Would you print, word for word, only the lines running from the line with "## Mutant 1: VH Y29S and Q103K" to the last line of the entries, without the pictures?

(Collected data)
=== Begin Enclosure ===

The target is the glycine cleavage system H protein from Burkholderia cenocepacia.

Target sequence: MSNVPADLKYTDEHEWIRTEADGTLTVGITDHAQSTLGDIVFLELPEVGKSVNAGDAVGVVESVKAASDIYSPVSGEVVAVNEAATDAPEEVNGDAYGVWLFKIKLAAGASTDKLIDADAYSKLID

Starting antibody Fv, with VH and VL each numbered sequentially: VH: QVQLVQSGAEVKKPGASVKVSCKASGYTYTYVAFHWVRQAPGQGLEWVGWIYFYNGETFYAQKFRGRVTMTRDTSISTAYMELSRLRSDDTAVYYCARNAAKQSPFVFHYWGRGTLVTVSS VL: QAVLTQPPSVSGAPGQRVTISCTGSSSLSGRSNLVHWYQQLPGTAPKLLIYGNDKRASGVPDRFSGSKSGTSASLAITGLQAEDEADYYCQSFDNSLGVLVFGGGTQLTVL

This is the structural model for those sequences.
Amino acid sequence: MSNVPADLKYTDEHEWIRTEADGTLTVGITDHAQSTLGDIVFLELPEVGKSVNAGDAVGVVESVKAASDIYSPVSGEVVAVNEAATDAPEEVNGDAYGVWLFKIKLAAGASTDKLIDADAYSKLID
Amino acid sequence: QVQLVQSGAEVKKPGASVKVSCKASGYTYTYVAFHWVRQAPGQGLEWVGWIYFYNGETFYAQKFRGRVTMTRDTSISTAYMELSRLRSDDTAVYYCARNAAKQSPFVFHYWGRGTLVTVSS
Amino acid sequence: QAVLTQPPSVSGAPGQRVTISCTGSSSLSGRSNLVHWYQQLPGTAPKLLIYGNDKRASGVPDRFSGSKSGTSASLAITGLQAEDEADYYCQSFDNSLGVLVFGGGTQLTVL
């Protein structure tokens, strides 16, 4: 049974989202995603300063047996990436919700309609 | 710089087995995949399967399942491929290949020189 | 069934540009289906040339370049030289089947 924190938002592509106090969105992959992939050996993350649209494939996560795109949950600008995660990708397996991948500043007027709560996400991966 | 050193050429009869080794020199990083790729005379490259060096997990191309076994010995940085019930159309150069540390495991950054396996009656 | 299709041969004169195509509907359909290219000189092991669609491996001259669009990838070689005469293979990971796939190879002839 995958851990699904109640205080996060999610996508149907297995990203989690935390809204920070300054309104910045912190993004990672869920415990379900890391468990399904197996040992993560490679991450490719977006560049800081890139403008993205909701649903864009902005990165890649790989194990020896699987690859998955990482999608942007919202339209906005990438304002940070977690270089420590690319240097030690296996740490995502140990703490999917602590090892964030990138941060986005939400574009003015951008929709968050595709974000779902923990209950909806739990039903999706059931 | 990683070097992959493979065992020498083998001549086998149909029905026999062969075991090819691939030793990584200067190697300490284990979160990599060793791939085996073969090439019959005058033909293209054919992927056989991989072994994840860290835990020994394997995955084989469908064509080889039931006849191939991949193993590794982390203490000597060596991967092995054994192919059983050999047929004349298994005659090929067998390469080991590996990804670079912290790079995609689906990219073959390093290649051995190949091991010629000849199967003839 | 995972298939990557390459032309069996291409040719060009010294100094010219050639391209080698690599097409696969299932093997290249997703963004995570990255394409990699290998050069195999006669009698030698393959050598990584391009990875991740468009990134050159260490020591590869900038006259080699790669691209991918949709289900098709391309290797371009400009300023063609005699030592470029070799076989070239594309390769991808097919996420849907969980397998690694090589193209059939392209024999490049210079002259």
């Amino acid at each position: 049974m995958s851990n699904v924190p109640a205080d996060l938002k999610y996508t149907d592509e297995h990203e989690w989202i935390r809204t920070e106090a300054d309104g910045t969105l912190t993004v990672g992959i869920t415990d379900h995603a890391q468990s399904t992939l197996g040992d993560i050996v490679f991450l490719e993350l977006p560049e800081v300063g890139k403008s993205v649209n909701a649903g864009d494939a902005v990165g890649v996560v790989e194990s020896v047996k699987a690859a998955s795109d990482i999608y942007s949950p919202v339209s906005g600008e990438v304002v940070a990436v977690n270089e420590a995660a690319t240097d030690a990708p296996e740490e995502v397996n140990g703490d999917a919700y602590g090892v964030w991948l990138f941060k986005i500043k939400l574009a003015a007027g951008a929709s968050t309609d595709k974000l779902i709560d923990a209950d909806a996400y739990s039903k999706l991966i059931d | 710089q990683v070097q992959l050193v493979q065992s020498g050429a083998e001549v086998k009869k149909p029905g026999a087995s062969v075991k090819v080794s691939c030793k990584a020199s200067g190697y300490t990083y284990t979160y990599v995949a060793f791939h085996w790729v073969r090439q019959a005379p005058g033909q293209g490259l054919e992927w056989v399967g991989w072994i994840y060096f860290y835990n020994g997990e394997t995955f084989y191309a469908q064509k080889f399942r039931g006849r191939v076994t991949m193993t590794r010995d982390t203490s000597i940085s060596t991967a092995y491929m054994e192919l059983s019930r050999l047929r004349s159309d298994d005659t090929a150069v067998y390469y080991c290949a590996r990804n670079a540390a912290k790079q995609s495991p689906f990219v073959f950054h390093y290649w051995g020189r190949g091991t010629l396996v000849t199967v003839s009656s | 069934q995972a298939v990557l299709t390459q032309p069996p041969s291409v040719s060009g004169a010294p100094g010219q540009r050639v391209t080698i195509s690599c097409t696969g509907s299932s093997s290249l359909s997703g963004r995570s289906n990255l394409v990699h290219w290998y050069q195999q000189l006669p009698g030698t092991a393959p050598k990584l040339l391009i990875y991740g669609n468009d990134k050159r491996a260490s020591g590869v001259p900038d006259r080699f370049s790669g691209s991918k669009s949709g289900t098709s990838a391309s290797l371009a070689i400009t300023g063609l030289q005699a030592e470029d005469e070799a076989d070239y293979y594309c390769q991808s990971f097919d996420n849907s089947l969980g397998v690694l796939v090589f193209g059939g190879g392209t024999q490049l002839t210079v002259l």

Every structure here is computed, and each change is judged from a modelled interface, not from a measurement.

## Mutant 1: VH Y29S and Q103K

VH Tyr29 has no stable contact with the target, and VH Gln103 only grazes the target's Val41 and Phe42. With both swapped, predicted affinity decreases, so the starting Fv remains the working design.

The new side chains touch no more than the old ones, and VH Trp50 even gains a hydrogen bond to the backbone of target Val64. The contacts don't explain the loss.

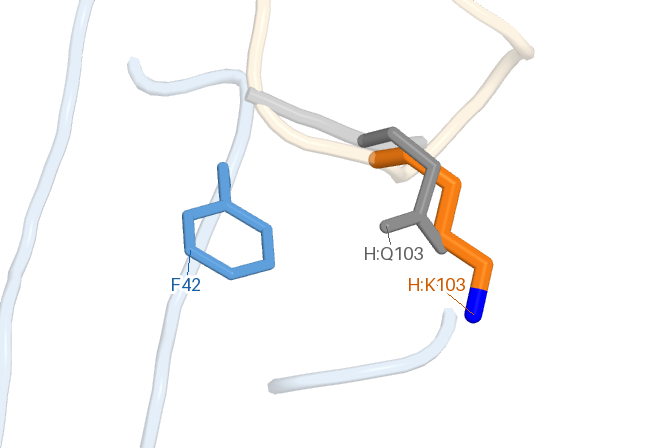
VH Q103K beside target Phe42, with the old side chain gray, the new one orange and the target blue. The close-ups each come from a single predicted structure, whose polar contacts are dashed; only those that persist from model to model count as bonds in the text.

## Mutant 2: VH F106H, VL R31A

=== End Enclosure ===

> [Exercise response]
## Mutant 1: VH Y29S and Q103K

VH Tyr29 has no stable contact with the target, and VH Gln103 only grazes the target's Val41 and Phe42. With both swapped, predicted affinity decreases, so the starting Fv remains the working design.

The new side chains touch no more than the old ones, and VH Trp50 even gains a hydrogen bond to the backbone of target Val64. The contacts don't explain the loss.

VH Q103K beside target Phe42, with the old side chain gray, the new one orange and the target blue. The close-ups each come from a single predicted structure, whose polar contacts are dashed; only those that persist from model to model count as bonds in the text.

## Mutant 2: VH F106H, VL R31A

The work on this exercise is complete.